§ WHAT YOU HAVE TO DO: Stop after the line with "This is the"; until then, please copy every line of the records word for word from the first.

§ PROVIDED DATA:

○ ○ ○ ○ ○

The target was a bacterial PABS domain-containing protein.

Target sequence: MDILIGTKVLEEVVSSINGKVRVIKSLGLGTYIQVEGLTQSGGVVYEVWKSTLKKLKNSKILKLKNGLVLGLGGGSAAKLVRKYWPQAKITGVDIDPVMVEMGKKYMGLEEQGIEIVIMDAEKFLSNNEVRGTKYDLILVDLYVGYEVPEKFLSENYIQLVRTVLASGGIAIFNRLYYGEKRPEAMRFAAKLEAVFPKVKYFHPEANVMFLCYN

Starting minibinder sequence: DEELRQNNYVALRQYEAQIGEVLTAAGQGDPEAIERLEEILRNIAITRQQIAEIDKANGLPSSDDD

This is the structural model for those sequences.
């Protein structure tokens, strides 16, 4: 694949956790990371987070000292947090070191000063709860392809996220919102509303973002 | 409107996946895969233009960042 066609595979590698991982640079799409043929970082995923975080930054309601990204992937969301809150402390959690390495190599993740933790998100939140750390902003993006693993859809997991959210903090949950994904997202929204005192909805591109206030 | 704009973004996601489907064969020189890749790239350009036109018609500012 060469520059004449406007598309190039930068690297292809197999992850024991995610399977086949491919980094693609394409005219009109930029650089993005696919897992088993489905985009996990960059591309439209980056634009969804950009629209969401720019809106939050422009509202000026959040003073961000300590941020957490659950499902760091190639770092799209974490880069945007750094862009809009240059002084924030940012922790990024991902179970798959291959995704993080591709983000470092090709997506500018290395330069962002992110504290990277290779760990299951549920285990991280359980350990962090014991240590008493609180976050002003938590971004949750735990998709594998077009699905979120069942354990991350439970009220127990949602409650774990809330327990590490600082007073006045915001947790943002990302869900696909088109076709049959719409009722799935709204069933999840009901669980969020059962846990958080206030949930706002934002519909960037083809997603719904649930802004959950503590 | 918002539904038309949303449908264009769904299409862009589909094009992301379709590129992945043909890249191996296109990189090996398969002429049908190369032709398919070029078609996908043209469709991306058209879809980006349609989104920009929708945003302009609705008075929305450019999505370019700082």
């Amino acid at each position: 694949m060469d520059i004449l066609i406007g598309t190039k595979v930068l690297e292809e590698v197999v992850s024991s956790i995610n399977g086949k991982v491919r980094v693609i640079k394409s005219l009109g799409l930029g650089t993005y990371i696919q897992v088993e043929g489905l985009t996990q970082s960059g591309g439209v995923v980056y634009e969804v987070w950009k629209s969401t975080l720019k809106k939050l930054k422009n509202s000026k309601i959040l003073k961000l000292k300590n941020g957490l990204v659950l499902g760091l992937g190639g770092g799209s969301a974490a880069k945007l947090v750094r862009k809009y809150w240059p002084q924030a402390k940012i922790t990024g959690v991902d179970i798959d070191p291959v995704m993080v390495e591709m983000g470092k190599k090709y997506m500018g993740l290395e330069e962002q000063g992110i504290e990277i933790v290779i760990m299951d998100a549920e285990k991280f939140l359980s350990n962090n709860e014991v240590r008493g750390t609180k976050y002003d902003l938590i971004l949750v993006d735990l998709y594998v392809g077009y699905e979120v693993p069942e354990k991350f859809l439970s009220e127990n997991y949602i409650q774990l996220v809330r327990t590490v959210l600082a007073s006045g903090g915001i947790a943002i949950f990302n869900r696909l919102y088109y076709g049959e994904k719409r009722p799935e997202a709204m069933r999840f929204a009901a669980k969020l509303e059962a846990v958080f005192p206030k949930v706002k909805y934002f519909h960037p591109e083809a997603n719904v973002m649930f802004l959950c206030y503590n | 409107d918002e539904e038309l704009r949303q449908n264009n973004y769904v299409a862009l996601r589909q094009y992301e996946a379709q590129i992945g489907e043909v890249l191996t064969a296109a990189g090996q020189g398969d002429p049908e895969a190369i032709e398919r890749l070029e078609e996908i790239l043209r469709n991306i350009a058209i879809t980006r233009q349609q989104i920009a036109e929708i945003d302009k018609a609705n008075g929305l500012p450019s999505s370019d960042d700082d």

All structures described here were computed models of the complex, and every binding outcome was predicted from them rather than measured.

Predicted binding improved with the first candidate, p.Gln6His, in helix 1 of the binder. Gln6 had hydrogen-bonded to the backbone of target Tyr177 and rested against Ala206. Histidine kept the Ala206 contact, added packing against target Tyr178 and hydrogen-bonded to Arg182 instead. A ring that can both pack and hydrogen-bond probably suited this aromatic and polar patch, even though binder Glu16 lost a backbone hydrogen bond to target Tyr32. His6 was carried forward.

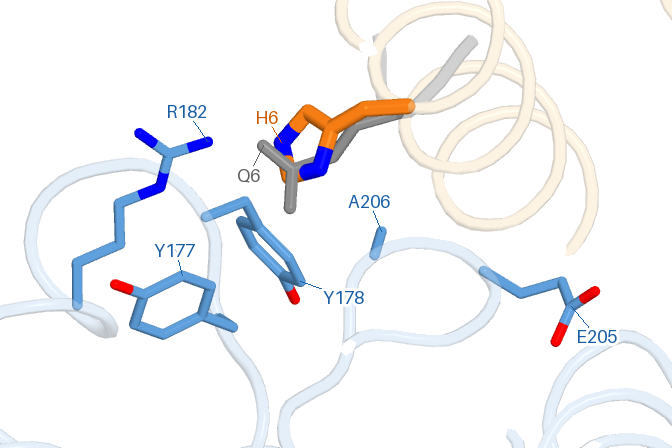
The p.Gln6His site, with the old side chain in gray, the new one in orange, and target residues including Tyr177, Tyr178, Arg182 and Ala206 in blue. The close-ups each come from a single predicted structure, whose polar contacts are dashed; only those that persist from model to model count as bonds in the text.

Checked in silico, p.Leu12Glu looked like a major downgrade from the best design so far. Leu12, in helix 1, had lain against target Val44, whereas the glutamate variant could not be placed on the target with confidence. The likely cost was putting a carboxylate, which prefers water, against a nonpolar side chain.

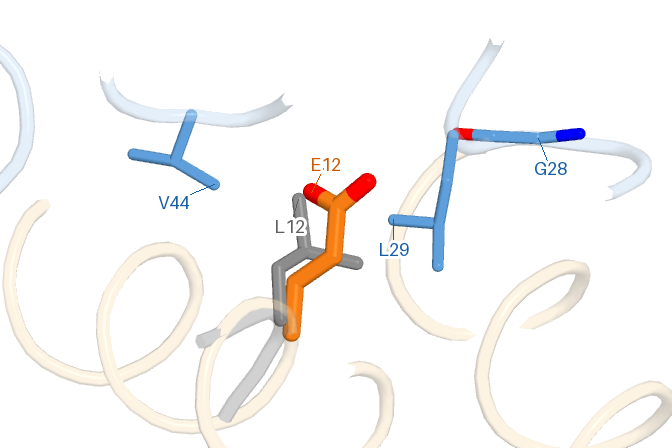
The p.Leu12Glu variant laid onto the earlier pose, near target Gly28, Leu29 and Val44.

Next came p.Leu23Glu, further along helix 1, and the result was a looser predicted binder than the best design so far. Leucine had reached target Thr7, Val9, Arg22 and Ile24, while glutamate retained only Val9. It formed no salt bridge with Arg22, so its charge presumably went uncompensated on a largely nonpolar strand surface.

○ ○ ○ ○ ○

§ SOLUTION BELOW:
The target was a bacterial PABS domain-containing protein.

Target sequence: MDILIGTKVLEEVVSSINGKVRVIKSLGLGTYIQVEGLTQSGGVVYEVWKSTLKKLKNSKILKLKNGLVLGLGGGSAAKLVRKYWPQAKITGVDIDPVMVEMGKKYMGLEEQGIEIVIMDAEKFLSNNEVRGTKYDLILVDLYVGYEVPEKFLSENYIQLVRTVLASGGIAIFNRLYYGEKRPEAMRFAAKLEAVFPKVKYFHPEANVMFLCYN

Starting minibinder sequence: DEELRQNNYVALRQYEAQIGEVLTAAGQGDPEAIERLEEILRNIAITRQQIAEIDKANGLPSSDDD

This is the structural model for those sequences.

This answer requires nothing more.